The National Children’s Study will observe 100,000 children from before birth to their twenty-first birthdays. Initially, participants will include three distinct groups: pregnant women and their partners, couples planning pregnancy, and women who are of childbearing age but are not planning a pregnancy.
The National Children’s Study will be the first effort to capture exposures prior to and early in pregnancy, and to then track participants for more than 20 years. Other studies have looked at prenatal exposures, but they either started in the first trimester of pregnancy, or stopped tracking at birth.
The Study Plan focuses on several priority health themes: outcomes of pregnancy, child growth and development, injury, asthma, and psychological and emotional health. The Plan outlines the measures of exposures and the schedule of data collection for the first few years of the Study.

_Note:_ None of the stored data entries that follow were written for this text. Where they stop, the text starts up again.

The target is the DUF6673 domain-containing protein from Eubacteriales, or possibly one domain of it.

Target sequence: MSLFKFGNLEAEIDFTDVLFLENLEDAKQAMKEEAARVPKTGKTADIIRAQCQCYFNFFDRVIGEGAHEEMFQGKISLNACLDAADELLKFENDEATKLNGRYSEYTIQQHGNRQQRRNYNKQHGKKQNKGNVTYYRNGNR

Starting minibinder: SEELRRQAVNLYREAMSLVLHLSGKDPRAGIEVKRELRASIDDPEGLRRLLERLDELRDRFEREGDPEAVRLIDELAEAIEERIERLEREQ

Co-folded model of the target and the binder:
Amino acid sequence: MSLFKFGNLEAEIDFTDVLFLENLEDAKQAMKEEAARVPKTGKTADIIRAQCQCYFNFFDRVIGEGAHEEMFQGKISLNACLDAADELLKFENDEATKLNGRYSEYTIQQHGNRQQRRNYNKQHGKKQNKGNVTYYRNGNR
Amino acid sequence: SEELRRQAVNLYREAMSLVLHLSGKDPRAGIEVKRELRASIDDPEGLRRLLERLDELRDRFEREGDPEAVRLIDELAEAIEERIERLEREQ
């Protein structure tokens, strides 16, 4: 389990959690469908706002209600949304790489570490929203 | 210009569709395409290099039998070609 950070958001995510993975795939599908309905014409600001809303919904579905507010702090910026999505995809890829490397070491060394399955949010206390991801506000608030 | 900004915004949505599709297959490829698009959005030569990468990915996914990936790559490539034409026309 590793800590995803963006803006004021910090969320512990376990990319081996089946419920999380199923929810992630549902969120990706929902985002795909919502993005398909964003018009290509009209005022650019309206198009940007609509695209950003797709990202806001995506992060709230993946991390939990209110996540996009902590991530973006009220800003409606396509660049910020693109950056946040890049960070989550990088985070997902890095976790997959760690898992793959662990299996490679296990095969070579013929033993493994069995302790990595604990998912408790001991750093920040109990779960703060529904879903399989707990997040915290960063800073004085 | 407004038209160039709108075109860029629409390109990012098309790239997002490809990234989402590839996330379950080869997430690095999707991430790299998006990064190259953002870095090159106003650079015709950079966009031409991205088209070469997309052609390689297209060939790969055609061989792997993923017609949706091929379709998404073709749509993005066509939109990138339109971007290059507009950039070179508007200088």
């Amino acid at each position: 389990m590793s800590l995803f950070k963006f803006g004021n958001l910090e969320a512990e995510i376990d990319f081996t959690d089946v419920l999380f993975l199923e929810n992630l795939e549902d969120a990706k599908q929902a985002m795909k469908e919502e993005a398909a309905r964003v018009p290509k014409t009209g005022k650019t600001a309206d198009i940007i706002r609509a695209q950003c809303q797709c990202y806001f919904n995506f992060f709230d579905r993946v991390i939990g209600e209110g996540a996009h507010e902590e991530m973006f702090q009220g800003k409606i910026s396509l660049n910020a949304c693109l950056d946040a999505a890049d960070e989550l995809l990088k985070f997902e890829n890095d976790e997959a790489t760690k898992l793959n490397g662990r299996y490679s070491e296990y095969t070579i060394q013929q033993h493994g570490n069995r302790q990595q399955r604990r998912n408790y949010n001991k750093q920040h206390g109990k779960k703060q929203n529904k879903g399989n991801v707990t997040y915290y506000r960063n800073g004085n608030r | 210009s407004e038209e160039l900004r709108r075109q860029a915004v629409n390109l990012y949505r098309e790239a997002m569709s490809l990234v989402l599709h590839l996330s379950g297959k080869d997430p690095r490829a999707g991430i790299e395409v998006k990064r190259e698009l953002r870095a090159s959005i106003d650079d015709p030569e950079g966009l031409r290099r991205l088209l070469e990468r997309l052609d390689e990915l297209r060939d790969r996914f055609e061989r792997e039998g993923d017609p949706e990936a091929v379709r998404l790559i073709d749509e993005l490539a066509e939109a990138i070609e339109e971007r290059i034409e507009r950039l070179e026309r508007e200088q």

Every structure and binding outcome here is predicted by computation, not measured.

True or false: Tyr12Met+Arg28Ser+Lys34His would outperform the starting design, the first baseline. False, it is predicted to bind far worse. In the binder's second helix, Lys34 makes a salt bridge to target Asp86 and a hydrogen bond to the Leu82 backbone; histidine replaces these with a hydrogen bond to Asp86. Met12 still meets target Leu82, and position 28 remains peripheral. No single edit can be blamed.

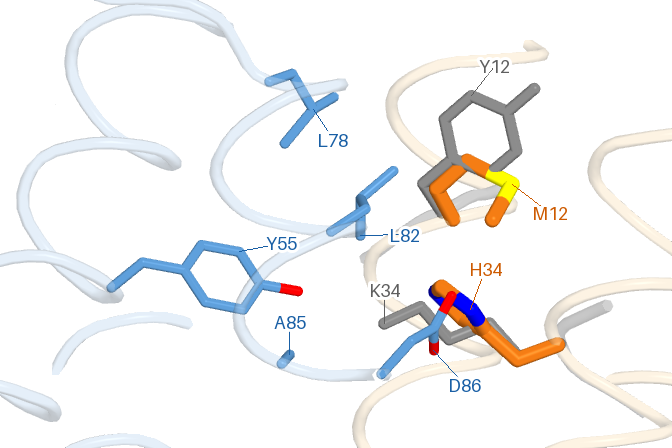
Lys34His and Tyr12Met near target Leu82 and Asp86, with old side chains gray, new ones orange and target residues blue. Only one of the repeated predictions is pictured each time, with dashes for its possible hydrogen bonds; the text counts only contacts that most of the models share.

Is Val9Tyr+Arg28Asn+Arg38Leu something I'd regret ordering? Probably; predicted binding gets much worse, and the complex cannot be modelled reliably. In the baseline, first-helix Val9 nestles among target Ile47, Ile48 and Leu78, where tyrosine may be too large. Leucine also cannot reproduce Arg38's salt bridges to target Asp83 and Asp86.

In developing the Study Plan, the National Children’s Study relied on the expertise and input from the National Children’s Study Federal Advisory Committee; its working groups of experienced obstetric, pediatric and environmental health researchers representing federal agencies, the private sector, child health and environmental advocacy groups; and others.
Hypotheses
Although the Study is hypothesis-driven, no single hypothesis fulfills all the goals for the Study. To determine environmental impact on the health of children, the Study includes a number of hypotheses and priority health outcomes. Together, they represent an approach to addressing the nation’s most urgent public health concerns. By design, the Study hopes to be able to answer future questions about children’s health that science has yet to ask.
Data Collection
- Families who are enrolled in the Study will participate in a minimum of 15 in-person visits with a local research team beginning the first trimester of pregnancy or earlier, through 21 years of age. Some of these visits will be in the participants’ homes and some will be in clinical settings, including the infant’s place of delivery. For a sample of participants, data will also be collected from child care and school settings to include places where the child spends at least 30 hours per week.
- In addition to in-person visits, data will be remotely collected via telephone, computer, or mail-in questionnaires every three months through the first year of life, and then at slightly longer intervals until the child reaches 21 years of age.

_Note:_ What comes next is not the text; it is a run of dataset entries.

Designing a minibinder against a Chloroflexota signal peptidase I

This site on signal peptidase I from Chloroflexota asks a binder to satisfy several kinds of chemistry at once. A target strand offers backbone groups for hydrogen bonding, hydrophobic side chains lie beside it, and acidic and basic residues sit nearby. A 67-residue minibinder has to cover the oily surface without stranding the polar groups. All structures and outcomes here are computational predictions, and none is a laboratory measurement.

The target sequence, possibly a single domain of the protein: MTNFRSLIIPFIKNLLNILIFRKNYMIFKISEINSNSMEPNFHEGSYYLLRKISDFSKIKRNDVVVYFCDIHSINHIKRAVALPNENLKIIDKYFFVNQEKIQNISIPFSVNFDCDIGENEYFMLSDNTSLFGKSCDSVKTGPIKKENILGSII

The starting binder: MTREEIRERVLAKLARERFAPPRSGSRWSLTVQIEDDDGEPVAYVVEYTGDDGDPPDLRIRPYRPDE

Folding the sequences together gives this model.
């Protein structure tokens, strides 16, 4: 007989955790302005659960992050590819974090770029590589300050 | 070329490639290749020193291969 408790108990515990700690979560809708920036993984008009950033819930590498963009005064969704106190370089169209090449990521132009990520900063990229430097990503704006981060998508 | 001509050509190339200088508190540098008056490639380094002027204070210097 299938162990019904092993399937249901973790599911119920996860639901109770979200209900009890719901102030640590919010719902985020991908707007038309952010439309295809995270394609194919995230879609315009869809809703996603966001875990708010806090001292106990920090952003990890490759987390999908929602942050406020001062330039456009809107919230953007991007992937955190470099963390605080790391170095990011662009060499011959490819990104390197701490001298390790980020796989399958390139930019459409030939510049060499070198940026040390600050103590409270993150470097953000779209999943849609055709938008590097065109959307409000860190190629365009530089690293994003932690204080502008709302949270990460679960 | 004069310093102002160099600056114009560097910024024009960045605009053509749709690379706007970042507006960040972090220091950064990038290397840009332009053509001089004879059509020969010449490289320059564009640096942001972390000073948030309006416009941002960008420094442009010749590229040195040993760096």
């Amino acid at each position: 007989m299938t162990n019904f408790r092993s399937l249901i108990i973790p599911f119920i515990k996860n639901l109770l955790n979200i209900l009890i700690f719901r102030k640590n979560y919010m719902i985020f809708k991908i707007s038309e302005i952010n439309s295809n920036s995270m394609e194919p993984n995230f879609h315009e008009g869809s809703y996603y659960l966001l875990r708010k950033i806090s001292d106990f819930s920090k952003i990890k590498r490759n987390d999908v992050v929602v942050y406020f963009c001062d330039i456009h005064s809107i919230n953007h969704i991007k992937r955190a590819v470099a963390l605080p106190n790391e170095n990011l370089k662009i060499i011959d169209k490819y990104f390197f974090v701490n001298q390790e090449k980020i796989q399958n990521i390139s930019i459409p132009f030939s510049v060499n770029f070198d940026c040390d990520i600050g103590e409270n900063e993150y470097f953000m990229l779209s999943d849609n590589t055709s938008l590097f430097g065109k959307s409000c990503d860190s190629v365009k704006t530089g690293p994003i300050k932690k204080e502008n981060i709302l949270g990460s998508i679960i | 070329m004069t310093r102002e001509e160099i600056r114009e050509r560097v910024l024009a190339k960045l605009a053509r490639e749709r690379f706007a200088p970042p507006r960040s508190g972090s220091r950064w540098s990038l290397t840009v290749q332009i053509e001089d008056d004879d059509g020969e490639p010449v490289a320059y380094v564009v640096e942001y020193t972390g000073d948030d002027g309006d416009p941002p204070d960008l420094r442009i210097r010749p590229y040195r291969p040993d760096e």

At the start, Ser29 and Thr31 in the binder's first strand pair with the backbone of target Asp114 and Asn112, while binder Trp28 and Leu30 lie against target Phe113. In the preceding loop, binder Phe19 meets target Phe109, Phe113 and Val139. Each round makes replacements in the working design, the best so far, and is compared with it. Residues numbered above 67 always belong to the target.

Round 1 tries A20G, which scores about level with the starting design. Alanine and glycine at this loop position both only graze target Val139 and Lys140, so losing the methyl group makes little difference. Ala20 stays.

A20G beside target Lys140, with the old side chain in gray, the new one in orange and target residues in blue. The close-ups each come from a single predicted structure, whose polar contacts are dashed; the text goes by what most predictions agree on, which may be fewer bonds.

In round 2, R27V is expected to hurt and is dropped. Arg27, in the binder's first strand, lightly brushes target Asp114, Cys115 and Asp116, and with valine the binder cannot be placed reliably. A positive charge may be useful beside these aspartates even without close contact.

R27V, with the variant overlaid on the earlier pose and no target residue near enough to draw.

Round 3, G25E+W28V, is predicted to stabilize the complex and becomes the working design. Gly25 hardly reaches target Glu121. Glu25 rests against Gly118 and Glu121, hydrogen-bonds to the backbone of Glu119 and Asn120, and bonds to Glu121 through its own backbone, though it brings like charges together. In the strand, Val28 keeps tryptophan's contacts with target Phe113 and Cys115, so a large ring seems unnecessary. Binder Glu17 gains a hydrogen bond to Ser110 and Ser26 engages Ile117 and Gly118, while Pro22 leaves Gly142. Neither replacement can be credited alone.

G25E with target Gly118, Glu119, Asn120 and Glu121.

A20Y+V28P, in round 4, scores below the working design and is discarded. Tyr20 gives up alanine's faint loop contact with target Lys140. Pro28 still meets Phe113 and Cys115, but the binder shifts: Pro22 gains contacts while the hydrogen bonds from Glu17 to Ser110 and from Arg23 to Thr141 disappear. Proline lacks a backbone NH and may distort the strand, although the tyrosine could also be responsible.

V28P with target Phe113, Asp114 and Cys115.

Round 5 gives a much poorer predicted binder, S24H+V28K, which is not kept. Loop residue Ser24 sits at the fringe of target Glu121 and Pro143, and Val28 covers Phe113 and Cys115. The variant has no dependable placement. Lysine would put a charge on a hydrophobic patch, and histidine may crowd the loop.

- Samples collected over the course of the study will include biological samples from the mother, father, and child, as well as air, water, soil, and dust from the child’s environment.
Measures and Outcomes
- The data collection will involve measures of environmental exposures that will be tracked and analyzed in relationship to health outcomes. Biological, chemical, physical, and psychosocial exposures will be collected, measured, and tracked against pregnancy and birth outcomes, stages of child development, and medical events.
- The ability to assess the influence of multiple environmental exposures on one or more outcomes is an important and unique facet of the Study.
Results
- Beginning with birth outcomes, findings will become available within two to three years after the Study is launched. Throughout the Study’s duration, intermittent results will allow for continued insights that may be applied to better the health of America’s children.
- The Study Plan is written as an outline so that it may evolve as the cohort ages and as new scientific developments occur. A more detailed Research Plan and Study protocol will be developed with the input of investigators from the Vanguard Centers and coordinating center.
The full Study Plan (PDF 2.04 mb) is being provided for historical purposes only. As the Study has progressed, new information has replaced some of the material in the Study Plan.
More recent information on the Study design is available in the Research Plan.